At trial, the jury awarded Nalls $1,000 compensatory damages for inadequate summaries of the evidence and reasons for the Committee decision.
E. Plaintiff Armstrong
On February 9, 1980, Jeffrey Armstrong was charged in a resident disciplinary report with cursing and grabbing a guard in violation of A.R. 804 §§ (II)(A)-(1), (2), (4), (5) & (6).
The Adjustment Committee found Armstrong guilty and sentenced him to thirty days in segregation and a six-month demotion to C-grade status. The Committee, in the section “Basis for Decision/Evidence Relied Upon,” wrote: “Based on all available evidence, including the residents statements, the Adjustment Committee is convinced the resident is guilty of disregarding a prison rule, disrespect, cursing, and assaulting an employee by grabbing the employees arm.”
Armstrong testified that his proper requests for witnesses were denied. In the section “Witnesses Called,” the Committee wrote: “Witnesses were requested by the resident, however, based on the residents testimony, the Adjustment Committee is of the opinion the witnesses could offer no pertinent information or testimony to the situation.”

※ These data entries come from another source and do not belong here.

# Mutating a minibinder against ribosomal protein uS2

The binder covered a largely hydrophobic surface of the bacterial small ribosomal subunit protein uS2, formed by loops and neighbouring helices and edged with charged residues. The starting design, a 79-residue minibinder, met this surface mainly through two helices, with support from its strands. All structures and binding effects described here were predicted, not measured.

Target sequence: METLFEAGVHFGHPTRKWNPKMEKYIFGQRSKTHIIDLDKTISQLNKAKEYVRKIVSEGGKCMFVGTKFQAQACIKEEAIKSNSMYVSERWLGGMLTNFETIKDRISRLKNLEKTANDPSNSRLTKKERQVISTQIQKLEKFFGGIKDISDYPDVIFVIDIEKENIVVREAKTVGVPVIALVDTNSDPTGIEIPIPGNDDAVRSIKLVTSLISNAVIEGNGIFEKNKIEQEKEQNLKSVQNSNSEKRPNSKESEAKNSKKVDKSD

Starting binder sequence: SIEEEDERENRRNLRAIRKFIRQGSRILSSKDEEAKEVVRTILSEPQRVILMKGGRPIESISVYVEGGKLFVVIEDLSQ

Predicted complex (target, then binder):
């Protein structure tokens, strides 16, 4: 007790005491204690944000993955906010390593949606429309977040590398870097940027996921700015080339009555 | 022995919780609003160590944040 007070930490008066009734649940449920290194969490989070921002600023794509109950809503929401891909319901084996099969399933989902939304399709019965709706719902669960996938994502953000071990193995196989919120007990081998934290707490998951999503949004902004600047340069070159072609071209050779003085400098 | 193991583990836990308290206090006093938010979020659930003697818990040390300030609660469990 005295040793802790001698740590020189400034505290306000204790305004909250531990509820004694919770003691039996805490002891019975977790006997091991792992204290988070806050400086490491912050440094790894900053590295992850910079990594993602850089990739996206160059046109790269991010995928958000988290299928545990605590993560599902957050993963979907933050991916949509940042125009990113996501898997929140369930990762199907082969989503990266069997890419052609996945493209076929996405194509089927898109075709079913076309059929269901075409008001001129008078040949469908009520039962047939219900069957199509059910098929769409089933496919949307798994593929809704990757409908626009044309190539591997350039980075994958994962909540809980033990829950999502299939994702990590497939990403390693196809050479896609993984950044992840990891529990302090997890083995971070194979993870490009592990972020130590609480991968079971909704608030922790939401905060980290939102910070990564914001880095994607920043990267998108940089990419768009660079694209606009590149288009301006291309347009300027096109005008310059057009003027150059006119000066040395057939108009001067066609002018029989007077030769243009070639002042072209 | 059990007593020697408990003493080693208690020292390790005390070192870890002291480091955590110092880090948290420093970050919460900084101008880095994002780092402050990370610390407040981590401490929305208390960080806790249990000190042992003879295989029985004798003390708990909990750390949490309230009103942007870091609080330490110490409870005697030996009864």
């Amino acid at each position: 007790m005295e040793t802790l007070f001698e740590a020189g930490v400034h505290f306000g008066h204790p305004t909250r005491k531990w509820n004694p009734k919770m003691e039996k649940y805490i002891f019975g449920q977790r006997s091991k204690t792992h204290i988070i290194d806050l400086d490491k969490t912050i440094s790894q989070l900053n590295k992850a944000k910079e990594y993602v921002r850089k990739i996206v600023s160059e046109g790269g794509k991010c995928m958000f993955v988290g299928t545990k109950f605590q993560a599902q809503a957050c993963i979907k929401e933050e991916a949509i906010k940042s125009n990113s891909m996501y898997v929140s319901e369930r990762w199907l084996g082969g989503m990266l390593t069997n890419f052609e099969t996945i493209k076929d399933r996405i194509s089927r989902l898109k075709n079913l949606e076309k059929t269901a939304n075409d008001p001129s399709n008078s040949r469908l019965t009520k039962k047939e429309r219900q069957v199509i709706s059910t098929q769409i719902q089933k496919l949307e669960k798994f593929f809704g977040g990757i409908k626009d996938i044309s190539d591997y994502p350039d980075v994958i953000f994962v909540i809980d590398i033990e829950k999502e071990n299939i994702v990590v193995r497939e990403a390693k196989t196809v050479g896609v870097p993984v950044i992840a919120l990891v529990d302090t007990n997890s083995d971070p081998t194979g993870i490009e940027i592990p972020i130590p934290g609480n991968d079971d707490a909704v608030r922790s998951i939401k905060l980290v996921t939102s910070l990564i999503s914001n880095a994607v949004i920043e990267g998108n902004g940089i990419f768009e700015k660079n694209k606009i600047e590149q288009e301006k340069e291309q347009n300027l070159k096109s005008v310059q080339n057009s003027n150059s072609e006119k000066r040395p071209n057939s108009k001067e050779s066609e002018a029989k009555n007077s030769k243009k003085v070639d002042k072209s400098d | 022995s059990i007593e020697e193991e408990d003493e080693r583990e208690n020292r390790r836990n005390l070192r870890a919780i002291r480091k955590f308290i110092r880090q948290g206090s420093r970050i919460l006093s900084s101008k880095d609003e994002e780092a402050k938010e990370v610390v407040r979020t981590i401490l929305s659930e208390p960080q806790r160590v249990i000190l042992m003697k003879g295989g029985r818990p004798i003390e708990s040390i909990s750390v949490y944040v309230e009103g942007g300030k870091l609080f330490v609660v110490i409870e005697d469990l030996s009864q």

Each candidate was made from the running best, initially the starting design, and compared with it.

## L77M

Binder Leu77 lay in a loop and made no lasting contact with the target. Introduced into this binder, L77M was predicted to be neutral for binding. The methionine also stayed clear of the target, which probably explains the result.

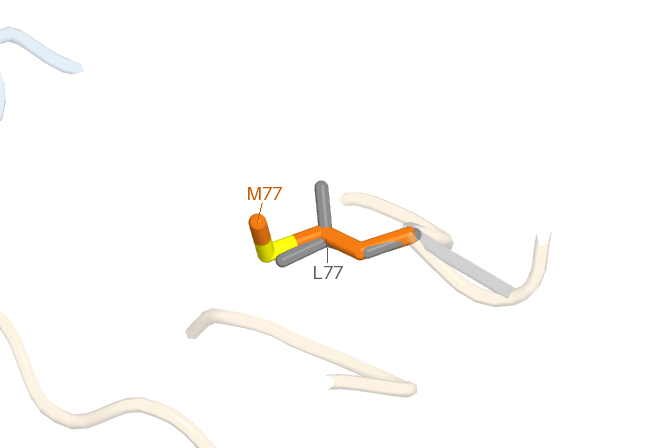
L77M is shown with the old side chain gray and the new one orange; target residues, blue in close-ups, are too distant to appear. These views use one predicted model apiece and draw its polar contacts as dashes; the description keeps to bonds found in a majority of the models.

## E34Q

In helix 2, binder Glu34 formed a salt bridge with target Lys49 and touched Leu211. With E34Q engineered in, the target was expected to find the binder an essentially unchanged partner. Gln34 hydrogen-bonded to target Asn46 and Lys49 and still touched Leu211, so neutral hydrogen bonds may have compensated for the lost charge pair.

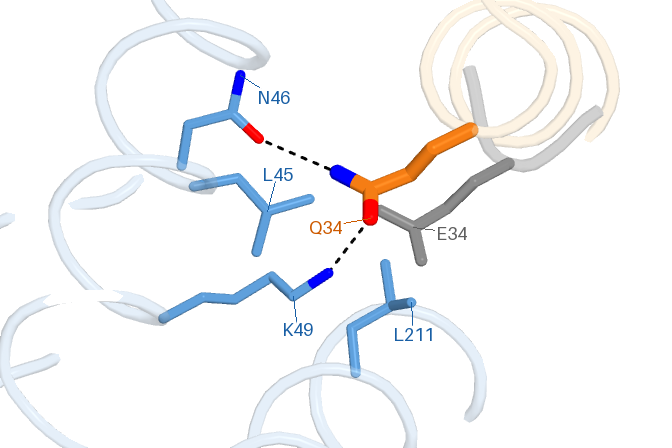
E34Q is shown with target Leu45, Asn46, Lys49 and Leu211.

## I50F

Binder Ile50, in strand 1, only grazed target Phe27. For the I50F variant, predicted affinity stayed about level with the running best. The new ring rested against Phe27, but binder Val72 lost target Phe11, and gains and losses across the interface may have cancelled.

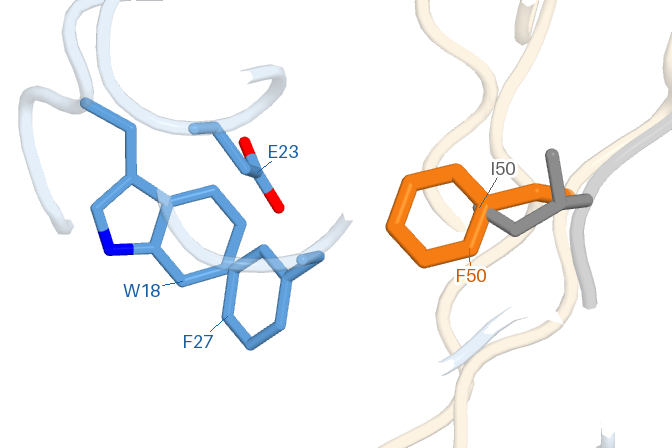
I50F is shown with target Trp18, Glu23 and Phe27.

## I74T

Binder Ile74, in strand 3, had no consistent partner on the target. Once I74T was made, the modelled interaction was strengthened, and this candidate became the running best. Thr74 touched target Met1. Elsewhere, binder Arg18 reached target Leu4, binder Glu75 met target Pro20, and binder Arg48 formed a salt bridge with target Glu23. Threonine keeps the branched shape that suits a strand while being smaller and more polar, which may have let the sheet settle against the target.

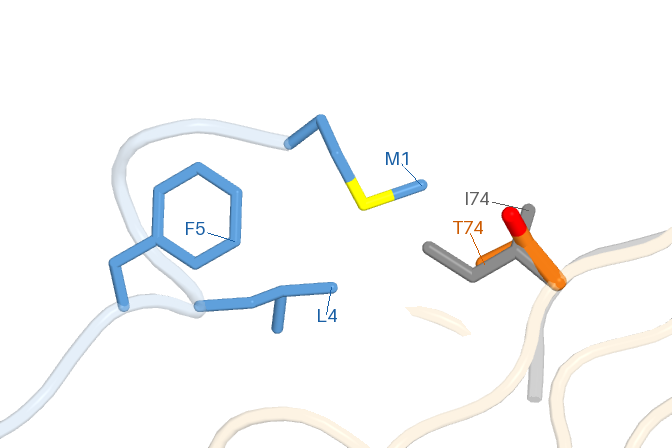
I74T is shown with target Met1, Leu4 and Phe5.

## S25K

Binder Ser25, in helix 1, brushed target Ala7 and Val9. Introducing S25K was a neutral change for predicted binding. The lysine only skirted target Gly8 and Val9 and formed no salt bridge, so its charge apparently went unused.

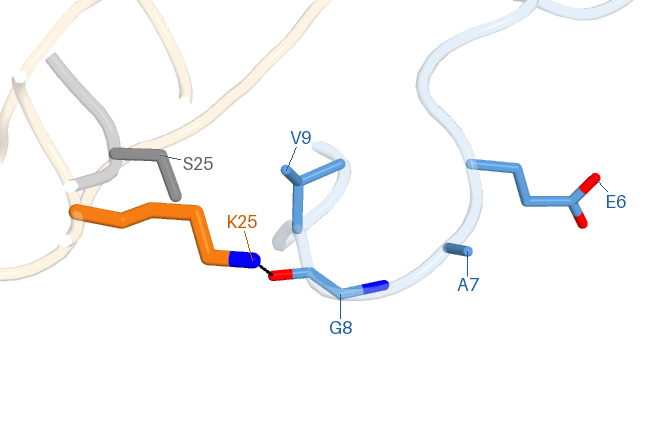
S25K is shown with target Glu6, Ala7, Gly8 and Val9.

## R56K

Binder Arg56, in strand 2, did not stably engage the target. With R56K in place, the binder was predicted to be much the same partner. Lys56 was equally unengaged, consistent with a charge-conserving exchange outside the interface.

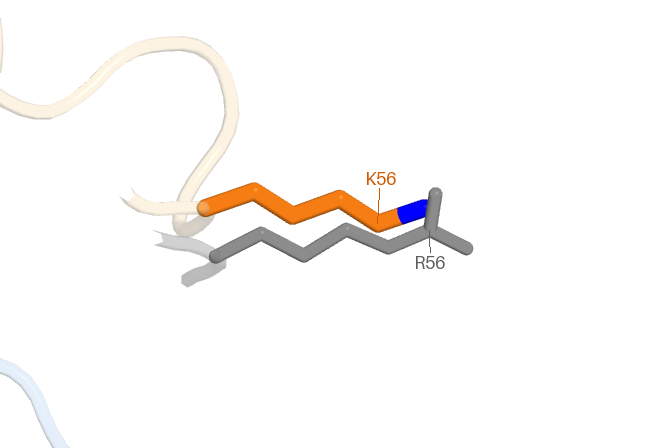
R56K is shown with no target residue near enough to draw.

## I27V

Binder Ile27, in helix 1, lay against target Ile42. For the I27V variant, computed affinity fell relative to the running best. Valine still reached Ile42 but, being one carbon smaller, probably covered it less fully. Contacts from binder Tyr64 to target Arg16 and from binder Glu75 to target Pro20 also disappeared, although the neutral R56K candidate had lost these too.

*1110The jury awarded Armstrong $1,500 compensatory damages for denial of Armstrong’s request to call witnesses and inadequate summaries of the evidence and reasons for the Committee decision.
F. Plaintiff Tedder
Paul William Tedder complains about the procedures used at twelve separate Adjustment Committee hearings conducted during 1979 and 1980. Defendants Hosier, She-horn, Santos, and Wheat sat as members of the Adjustment Committee during some of those hearings, and all refused to disqualify themselves despite Tedder’s protests that they were prejudiced against him because they were defendants in pending lawsuits Tedder had filed.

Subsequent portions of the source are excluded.